**Activity:** In the data below, find every line with the word "computed" and copy it.

Available records section start

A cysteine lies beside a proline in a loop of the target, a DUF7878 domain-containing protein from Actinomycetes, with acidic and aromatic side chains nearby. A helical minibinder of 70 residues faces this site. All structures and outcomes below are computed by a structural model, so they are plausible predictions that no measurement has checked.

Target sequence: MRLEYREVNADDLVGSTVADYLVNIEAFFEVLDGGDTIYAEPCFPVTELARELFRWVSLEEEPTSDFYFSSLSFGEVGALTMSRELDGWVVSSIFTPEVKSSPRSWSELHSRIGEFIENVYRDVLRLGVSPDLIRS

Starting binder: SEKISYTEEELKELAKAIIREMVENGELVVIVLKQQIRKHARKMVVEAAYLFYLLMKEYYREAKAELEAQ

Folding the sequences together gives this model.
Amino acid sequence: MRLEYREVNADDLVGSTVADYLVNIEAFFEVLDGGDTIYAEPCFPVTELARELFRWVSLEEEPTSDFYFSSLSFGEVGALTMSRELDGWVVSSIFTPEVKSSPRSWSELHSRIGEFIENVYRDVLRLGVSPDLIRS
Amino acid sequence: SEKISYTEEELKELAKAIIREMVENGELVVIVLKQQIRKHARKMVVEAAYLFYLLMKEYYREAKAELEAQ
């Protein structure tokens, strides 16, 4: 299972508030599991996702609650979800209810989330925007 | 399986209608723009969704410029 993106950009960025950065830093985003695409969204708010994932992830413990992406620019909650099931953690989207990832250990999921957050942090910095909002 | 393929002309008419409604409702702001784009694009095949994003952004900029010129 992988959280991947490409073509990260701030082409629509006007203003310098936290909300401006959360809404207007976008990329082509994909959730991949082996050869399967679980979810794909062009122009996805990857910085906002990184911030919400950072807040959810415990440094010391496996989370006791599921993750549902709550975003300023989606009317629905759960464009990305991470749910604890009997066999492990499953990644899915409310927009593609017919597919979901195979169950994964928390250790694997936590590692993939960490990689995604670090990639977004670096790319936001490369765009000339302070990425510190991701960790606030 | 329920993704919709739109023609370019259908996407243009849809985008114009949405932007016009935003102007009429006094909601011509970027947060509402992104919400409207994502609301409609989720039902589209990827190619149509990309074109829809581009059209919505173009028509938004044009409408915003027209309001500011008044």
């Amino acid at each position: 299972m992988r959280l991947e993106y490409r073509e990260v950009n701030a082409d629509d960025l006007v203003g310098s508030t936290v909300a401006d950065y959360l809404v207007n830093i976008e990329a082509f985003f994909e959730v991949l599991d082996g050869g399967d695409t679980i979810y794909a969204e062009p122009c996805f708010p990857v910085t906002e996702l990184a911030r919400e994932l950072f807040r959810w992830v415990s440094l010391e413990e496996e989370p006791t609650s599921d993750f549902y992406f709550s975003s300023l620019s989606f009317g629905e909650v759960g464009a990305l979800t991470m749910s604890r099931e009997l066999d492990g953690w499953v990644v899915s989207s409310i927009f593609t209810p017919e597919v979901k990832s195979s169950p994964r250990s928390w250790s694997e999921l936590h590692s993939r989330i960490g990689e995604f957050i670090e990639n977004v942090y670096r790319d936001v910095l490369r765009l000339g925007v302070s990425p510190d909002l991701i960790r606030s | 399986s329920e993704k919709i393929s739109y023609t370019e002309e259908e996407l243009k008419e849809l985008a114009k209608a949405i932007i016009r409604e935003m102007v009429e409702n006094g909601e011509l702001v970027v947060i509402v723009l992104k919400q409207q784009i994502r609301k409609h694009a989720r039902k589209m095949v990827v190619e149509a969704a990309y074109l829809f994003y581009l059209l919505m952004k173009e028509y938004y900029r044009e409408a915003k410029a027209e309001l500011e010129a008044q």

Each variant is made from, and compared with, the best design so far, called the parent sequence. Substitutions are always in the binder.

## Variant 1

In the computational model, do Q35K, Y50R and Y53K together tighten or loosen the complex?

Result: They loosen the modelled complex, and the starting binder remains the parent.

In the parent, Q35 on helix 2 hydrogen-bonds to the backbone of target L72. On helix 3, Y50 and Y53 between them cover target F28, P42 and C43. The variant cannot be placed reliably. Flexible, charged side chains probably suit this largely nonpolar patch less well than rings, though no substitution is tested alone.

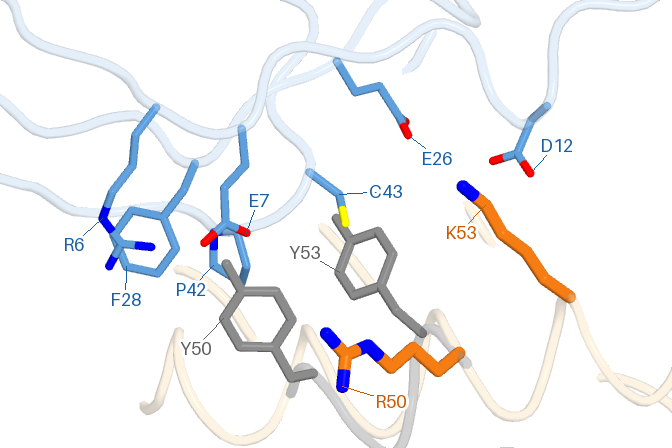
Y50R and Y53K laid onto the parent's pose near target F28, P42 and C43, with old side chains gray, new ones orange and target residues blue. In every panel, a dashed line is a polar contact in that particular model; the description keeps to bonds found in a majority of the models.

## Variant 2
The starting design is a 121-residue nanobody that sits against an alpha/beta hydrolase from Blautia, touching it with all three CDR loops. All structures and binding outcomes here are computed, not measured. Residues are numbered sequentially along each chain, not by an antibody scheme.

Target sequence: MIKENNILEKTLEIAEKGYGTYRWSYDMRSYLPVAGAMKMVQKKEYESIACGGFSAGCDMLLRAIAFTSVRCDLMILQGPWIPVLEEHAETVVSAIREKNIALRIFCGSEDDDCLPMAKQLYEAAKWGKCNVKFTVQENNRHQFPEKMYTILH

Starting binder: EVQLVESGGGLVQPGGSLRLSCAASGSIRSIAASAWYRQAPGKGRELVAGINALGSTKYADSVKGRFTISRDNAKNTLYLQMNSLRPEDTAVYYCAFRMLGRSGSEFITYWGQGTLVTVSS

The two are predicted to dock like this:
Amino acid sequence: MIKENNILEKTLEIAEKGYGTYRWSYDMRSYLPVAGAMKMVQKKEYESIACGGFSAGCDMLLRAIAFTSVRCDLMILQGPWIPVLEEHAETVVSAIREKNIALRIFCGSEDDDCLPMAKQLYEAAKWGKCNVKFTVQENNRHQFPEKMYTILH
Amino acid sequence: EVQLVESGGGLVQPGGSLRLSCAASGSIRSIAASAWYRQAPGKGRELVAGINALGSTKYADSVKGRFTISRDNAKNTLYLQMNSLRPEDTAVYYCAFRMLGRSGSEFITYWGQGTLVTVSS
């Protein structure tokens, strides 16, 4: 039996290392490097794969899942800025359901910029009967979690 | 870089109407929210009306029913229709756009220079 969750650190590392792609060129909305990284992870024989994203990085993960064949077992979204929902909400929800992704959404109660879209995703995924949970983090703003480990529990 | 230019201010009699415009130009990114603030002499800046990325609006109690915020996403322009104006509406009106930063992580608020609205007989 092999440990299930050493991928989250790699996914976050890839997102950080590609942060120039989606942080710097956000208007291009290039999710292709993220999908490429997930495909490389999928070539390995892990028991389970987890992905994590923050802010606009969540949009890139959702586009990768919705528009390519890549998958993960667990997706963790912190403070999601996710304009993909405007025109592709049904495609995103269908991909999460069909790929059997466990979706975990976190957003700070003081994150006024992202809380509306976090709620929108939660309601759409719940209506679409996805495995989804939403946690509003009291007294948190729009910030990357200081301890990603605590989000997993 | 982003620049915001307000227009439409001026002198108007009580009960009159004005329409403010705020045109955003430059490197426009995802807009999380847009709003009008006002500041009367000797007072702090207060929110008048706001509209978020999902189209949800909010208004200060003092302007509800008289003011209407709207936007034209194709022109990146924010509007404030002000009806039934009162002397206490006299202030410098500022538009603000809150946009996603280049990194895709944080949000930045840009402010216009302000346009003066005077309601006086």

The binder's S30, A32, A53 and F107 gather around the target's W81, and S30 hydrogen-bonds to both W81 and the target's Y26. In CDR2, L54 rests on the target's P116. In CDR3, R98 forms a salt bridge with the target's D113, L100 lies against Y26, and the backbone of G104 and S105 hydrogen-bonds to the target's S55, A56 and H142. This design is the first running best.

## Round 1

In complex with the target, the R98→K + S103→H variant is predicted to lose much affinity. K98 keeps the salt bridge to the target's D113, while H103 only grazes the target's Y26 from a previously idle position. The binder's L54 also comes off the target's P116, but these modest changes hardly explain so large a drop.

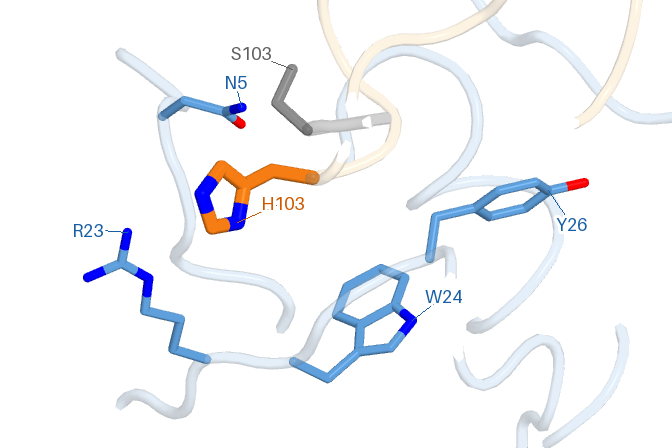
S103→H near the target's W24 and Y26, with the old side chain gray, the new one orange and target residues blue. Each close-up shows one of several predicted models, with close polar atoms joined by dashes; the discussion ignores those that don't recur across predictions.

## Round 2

Available records section end

**Solution to this exercise:**
A cysteine lies beside a proline in a loop of the target, a DUF7878 domain-containing protein from Actinomycetes, with acidic and aromatic side chains nearby. A helical minibinder of 70 residues faces this site. All structures and outcomes below are computed by a structural model, so they are plausible predictions that no measurement has checked.
The starting design is a 121-residue nanobody that sits against an alpha/beta hydrolase from Blautia, touching it with all three CDR loops. All structures and binding outcomes here are computed, not measured. Residues are numbered sequentially along each chain, not by an antibody scheme.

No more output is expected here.